Ia menjelaskan, pemulihan yang kuat dan cepat di Indonesia sangat penting, tidak hanya untuk Indonesia tetapi juga untuk Australia. Hubungan yang erat antara kedua negara semakin dibutuhkan.
Frydenberg mengatakan bahwa pandemi berdampak sangat buruk bagi dunia. Australia maupun Indonesia telah merasakan dampak virus corona dan telah mengalami rekor kontraksi ekonomi sejak dimulainya pandemi.
"Dampaknya pada bisnis, mata pencaharian, dan pekerjaan tidak bisa diremehkan," ujar dia.
Menteri Keuangan Sri Mulyani Indrawati menyampaikan bahwa dukungan dari Pemerintah Australia akan sangat membantu berjalannya program Pemulihan Ekonomi Nasional. "Membantu masyarakat, bisnis, UMKM, tetapi yang terpenting juga menjaga keamanan dan keberlanjutan pengeluaran fiskal," kata Sri Mulyani dalam kesempatan yang sama.
Sri Mulyani menegaskan bahwa sebuah negara tidak bisa pulih sendirian di tengah Covid-19. Dengan demikian, perlunya saling mendukung dan berbagi pengalaman untuk mengatasi pandemi.
Lebih lanjut, instrumen fiskal dinilai ia kini menjadi salah satu instrumen kebijakan terpenting. "Baik itu untuk sektor kesehatan guna menunjang masyarakat dalam bentuk jaring pengaman sosial ataupun untuk bisnis," ujarnya.
Sebelumnya, Kementerian Keuangan memang telah menegaskan tak akan menerbitkan obligasi global alias global bonds dalam waktu dekat. Pemerintah lebih memilih mencari pinjaman proyek hingga akhir tahun.
"Untuk global bonds, kami sudah selesai. Samurai bonds terakhir," kata Direktur Jenderal Pengelolaan Pembiayaan dan Risiko Kemenkeu Luky Alfirman dalam sebuah diskusi virtual, Jumat (24/7).

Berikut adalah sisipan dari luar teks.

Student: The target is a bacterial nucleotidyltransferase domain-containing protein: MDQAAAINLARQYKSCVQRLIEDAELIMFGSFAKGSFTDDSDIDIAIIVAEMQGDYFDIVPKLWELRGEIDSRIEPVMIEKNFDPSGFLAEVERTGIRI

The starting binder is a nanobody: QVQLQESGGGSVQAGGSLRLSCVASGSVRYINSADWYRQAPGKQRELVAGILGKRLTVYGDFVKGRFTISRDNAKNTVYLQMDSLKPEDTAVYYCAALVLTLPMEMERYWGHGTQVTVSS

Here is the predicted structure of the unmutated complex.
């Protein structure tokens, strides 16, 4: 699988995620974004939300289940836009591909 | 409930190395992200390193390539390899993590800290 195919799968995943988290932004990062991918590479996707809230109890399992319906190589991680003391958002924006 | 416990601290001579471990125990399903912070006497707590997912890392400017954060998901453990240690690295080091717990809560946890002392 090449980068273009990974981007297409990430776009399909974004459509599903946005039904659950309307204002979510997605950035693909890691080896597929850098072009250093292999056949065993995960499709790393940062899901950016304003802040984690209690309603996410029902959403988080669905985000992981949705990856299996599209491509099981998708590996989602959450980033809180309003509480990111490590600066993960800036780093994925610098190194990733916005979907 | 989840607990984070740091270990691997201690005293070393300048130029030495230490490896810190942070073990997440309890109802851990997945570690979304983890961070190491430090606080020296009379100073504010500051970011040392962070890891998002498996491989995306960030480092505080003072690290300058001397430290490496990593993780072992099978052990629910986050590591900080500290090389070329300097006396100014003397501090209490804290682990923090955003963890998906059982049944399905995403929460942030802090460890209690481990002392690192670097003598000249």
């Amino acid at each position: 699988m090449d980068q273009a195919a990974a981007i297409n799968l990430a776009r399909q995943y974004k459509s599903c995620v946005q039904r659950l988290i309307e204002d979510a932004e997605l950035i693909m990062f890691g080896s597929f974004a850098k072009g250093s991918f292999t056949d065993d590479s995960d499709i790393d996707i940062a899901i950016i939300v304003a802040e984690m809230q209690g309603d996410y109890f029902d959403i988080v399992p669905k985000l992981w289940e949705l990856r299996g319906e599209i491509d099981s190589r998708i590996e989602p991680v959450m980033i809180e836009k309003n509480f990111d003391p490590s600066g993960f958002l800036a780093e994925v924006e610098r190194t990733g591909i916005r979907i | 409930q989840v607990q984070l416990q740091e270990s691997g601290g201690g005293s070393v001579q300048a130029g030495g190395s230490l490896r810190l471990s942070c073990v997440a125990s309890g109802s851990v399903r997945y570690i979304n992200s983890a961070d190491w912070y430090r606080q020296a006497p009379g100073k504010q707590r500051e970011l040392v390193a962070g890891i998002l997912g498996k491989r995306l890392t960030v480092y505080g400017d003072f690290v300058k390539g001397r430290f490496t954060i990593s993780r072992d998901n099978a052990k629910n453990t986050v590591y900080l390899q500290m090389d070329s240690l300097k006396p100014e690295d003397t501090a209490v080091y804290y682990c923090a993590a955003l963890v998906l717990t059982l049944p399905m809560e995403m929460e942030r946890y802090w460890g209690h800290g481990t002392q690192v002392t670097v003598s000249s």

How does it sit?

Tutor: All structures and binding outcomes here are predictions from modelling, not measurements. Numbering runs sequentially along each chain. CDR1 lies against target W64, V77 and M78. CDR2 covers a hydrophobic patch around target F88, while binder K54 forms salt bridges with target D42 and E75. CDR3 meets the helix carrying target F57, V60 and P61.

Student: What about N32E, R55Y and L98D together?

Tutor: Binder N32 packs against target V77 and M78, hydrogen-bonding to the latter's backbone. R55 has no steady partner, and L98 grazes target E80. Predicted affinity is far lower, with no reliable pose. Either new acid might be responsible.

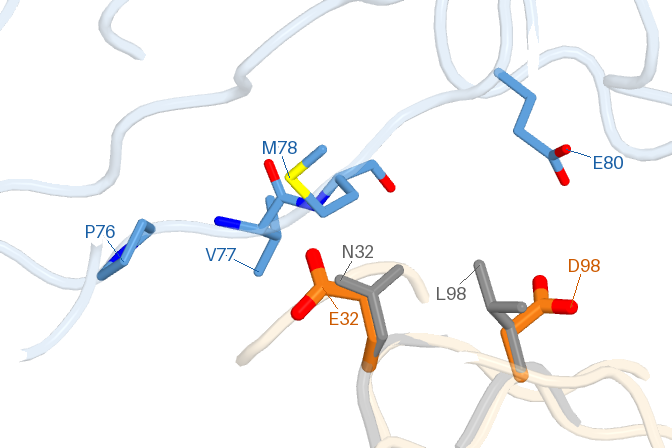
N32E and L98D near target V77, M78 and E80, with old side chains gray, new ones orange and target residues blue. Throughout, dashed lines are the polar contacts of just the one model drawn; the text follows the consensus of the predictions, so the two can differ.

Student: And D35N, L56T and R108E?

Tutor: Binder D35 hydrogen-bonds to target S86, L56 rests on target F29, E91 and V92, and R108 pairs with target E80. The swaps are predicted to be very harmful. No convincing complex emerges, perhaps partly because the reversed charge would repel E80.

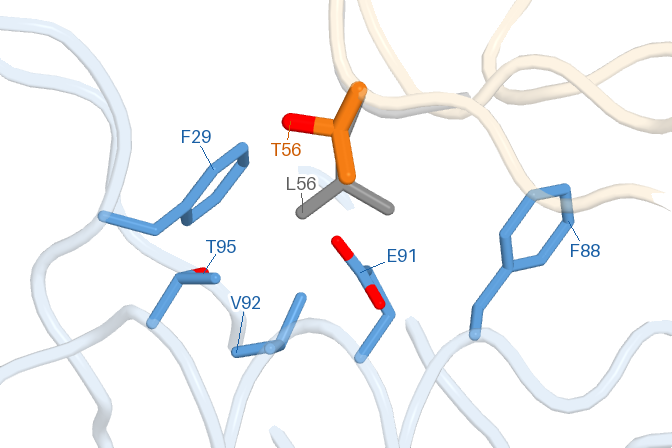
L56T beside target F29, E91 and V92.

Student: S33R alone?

Luky pun menyebut pemerintah akan menggunakan opsi lain untuk membiayai APBN. "Kami akan banyak menggunakan pinjaman proyek di semester II," ujarnya.
Lebih lanjut, ia menuturkan bahwa pemerintah sudah menarik pinjaman multilateral kepada lima lembaga internasional pada semester I 2020. Rinciannya, Bank Dunia US$ 300 juta, Bank Pembangunan Asia (ADB) US$ 500 juta, dan Bank Pembangunan Perancis 100 juta Euro.
Kemudian, Bank Pembangunan Jerman 500 juta Euro, dan Japan International Cooperation Agency 31.800 juta yen Jepang. Total pinjaman multilateral itu mencapai US$ 1,8 miliar.
Posisi utang pemerintah per September 2020 mencapai Rp 5.756,87 triliun, melesat lebih dari Rp 1.000 triliun dibandingkan periode yang sama tahun lalu. Rasio utang terhadap Produk Domestik Bruto pun meningkat dari 30,23% pada 2019 menjadi 36,41%.
Melihat rasio utang yang meningkat, Badan Pemeriksa Keuangan memperingatkan pemerintah untuk mencermati risiko fiskal dalam jangka panjang. Dalam Ikhtisar Hasil Pemeriksaan Semester I 2020, auditor negara menekankan pentingnya pemerintah untuk menjaga kesinambungan fiskal.